As with PBMT, no one knows as of yet the exact mechanism by which the various forms of visible light therapy affect healing, even with the treatments mentioned earlier (blue light phototherapy, PDL and IPL). Cytochrome C-Oxidase, complex 4 in the mitochondrial electron transport chain responsible for transferring an electron from Cytochrome C to Oxygen and eventual production of our energy molecule, Adenosine Triphosphate, and our best friend in PBMT, is a pigmented protein. Copper (CuA) and heme based pigments (Hemea and hemea3) in Cytochrome C-Oxidase are most responsive to the wavelengths we use. CuA has absorption bands at about 480 nm, 530 nm, and even one in the infrared spectrum at about 830 nm.1 Literature has shown that although these absorbances reflect a blue/purple color in the lab, in an intact Cytochrome C oxidase the hemes hide the CuA absorbances with their own absorbances. Hemea has been found to have absorbances at 446 nm and 605 nm. Hemea3 has absorbances at 441 nm, 611 nm, and 656 nm.1 The absorbances for both hemes mean the reflected light gives the hemes a reddish/purple color. These pigments when exposed to the appropriate wavelengths of light mentioned changes their molecular structure and releases Nitric Oxide in return for Oxygen. Note that blue wavelengths (441, 446 and 480 nm) and green (530) are also well absorbed by CCO, why don’t we use them? We could use them of course, but the blue wavelengths cannot penetrate tissues deeply, and green is well absorbed by hemoglobin in red blood cells, which does not have a mitochondrion. So for surface treatments, they are useful, but for deeper tissues, deeper than a few mm, they are wasted.

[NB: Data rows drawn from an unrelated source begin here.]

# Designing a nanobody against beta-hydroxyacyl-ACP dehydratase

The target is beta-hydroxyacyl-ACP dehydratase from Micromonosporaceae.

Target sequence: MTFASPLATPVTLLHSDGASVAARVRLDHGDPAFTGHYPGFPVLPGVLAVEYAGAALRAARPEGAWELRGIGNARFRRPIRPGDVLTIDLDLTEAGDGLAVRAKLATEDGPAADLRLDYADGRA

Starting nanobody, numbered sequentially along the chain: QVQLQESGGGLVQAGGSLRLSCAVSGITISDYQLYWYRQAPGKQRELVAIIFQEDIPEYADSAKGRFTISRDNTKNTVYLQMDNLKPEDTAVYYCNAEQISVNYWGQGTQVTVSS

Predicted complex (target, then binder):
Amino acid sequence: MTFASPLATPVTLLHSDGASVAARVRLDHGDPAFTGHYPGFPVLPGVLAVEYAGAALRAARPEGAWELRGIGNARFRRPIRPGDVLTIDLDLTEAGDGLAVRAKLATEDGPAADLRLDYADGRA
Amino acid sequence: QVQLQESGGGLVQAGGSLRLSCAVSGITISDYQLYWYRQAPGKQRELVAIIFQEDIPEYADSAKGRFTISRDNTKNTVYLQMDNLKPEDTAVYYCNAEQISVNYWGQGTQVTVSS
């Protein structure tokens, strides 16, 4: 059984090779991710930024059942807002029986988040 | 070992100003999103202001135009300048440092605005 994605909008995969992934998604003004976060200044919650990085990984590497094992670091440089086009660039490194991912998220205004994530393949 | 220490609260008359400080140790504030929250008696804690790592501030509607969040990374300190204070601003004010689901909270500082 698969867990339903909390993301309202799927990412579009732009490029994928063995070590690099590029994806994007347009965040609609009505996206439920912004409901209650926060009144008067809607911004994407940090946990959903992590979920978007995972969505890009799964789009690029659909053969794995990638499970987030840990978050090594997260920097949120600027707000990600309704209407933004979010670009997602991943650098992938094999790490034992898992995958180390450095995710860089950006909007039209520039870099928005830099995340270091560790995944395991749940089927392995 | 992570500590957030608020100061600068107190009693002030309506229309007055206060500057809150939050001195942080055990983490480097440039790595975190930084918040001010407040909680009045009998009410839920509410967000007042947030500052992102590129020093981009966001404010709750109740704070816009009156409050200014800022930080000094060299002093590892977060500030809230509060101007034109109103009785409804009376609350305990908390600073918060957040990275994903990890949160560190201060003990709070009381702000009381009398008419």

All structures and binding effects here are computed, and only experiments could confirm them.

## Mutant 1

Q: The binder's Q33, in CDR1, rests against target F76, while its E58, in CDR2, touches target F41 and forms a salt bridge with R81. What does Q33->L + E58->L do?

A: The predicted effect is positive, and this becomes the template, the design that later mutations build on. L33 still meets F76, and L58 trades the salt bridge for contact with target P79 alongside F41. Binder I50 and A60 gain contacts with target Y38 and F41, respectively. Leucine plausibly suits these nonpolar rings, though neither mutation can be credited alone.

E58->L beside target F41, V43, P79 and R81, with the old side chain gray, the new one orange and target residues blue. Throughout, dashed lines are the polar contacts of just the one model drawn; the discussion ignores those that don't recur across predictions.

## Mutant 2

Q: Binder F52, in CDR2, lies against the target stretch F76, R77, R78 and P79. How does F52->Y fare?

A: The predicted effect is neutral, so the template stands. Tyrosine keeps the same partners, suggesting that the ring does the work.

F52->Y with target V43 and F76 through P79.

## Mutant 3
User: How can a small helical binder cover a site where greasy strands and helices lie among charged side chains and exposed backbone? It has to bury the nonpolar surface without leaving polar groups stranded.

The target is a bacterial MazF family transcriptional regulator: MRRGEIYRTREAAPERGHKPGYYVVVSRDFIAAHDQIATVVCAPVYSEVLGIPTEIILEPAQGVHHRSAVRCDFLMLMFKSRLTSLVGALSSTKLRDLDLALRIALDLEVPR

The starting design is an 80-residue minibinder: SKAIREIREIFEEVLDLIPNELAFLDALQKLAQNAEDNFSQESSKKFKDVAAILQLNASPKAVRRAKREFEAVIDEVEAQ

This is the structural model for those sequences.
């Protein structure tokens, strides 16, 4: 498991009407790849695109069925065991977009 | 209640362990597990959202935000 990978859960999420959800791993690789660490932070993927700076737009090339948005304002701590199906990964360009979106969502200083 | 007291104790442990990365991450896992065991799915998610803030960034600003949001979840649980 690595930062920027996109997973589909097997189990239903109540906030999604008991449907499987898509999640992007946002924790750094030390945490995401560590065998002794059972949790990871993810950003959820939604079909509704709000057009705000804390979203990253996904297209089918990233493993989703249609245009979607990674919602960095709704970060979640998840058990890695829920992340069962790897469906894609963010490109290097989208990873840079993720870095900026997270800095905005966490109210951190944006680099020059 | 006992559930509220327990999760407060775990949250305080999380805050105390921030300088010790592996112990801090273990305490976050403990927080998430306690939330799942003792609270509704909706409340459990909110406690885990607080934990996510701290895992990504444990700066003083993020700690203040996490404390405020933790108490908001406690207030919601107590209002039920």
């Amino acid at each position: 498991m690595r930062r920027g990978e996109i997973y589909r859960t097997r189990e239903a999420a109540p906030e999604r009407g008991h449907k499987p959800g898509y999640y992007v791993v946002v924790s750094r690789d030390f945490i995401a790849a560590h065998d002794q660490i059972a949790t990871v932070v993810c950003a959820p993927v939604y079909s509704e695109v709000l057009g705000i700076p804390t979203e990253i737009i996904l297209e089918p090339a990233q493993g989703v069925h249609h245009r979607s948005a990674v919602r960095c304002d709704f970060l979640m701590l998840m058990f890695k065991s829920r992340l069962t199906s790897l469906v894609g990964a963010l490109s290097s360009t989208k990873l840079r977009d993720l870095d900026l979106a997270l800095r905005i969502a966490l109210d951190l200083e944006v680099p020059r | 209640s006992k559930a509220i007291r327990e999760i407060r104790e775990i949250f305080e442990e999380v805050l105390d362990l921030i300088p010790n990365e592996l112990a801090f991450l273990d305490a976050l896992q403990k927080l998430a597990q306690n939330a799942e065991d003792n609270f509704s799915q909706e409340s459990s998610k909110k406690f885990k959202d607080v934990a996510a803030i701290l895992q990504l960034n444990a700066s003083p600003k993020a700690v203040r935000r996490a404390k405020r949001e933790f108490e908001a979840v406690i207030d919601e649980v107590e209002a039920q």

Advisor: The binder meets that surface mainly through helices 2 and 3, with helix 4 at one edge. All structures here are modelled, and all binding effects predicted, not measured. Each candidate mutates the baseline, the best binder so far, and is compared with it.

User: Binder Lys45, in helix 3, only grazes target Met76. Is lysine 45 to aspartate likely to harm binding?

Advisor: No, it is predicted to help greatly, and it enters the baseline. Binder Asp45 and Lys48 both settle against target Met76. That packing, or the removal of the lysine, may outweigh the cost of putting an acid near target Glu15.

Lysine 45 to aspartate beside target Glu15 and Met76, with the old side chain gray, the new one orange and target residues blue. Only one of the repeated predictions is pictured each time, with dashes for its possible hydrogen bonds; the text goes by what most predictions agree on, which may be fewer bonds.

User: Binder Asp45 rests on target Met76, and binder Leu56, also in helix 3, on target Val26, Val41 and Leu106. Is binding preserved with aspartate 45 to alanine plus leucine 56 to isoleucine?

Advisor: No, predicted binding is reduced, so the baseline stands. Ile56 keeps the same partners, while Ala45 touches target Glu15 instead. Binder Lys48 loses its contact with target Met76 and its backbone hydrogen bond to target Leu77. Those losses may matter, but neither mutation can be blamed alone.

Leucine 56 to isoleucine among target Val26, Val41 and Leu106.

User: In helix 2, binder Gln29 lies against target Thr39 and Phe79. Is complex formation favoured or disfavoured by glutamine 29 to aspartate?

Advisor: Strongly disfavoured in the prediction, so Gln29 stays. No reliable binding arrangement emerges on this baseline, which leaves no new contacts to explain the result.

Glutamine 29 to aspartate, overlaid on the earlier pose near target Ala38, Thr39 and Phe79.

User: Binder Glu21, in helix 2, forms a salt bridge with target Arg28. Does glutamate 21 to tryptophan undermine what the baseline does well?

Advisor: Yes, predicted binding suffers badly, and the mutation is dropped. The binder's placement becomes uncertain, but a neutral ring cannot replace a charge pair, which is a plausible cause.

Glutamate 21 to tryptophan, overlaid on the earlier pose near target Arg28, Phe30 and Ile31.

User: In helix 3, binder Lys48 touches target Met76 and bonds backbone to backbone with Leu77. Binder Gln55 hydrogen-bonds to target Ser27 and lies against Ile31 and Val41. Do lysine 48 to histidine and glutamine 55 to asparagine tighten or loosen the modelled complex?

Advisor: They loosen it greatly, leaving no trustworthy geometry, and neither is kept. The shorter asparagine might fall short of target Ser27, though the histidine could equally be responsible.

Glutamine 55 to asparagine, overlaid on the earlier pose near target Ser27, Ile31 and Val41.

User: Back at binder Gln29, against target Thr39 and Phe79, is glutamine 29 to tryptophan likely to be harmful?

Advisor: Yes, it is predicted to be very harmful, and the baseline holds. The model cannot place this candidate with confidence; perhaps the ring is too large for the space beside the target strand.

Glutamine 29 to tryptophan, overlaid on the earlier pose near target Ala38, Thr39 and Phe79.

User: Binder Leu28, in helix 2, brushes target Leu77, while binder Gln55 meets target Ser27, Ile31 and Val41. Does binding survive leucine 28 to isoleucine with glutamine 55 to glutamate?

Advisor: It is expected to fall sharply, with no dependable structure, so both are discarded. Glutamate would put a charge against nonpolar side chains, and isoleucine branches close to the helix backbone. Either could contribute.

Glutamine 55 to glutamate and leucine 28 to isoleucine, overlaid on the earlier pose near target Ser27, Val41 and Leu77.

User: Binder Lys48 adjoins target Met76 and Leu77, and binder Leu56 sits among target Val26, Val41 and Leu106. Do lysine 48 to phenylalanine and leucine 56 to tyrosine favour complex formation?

Another question would be then why does PDL and IPL treatment used green light lasers? PDL and IPL, although still a member of the Photomedicine bandwagon, does a different activity called Photothermolysis, wherein light basically hastens the disintegration of hemoglobin to bilirubin. With hemoglobin most responsive to the green wavelengths, using high intensity light sources like lasers requires rapid pulsed treatments and cooling mechanisms to minimize surrounding tissue damage, and is still dependent on circulation to manage edema and inflammation.
They may not interact directly with the breakdown pigments present in ecchymoses, but PBMT may have a different, but more systemic, effect that aids ecchymoses, and that is the localized improvement in blood flow in the area of treatment. The improved blood flow is due to the unbinding of Nitric Oxide from Cytochrome C Oxidase. Nitric Oxide being a potent vasodilator, improves oxygenation in the area, washes out localized bilirubin pigments into the systemic circulation, and delivers macrophages which will sweep broken down red blood cells and hemosiderin into the lymphatic circulation. Further PBMT encourages collagen production, so any microscopic injury bought about by the injury can also be repaired. Finally, PBMT has an anti-inflammatory effect not directly related to pigment breakdown. So although no one has directly compared the efficacy of PBMT over PDL and IPL, the results should basically be the same.
- Hellwig, P., Soulimane, T., Buse, G., and Mantele, W. 1999. Electrochemical, FTIR, and UV/VIS Spectroscopic Properties of the ba3 Oxidase from Thermus thermophilus. Biochemistry, 38: 9648-9658.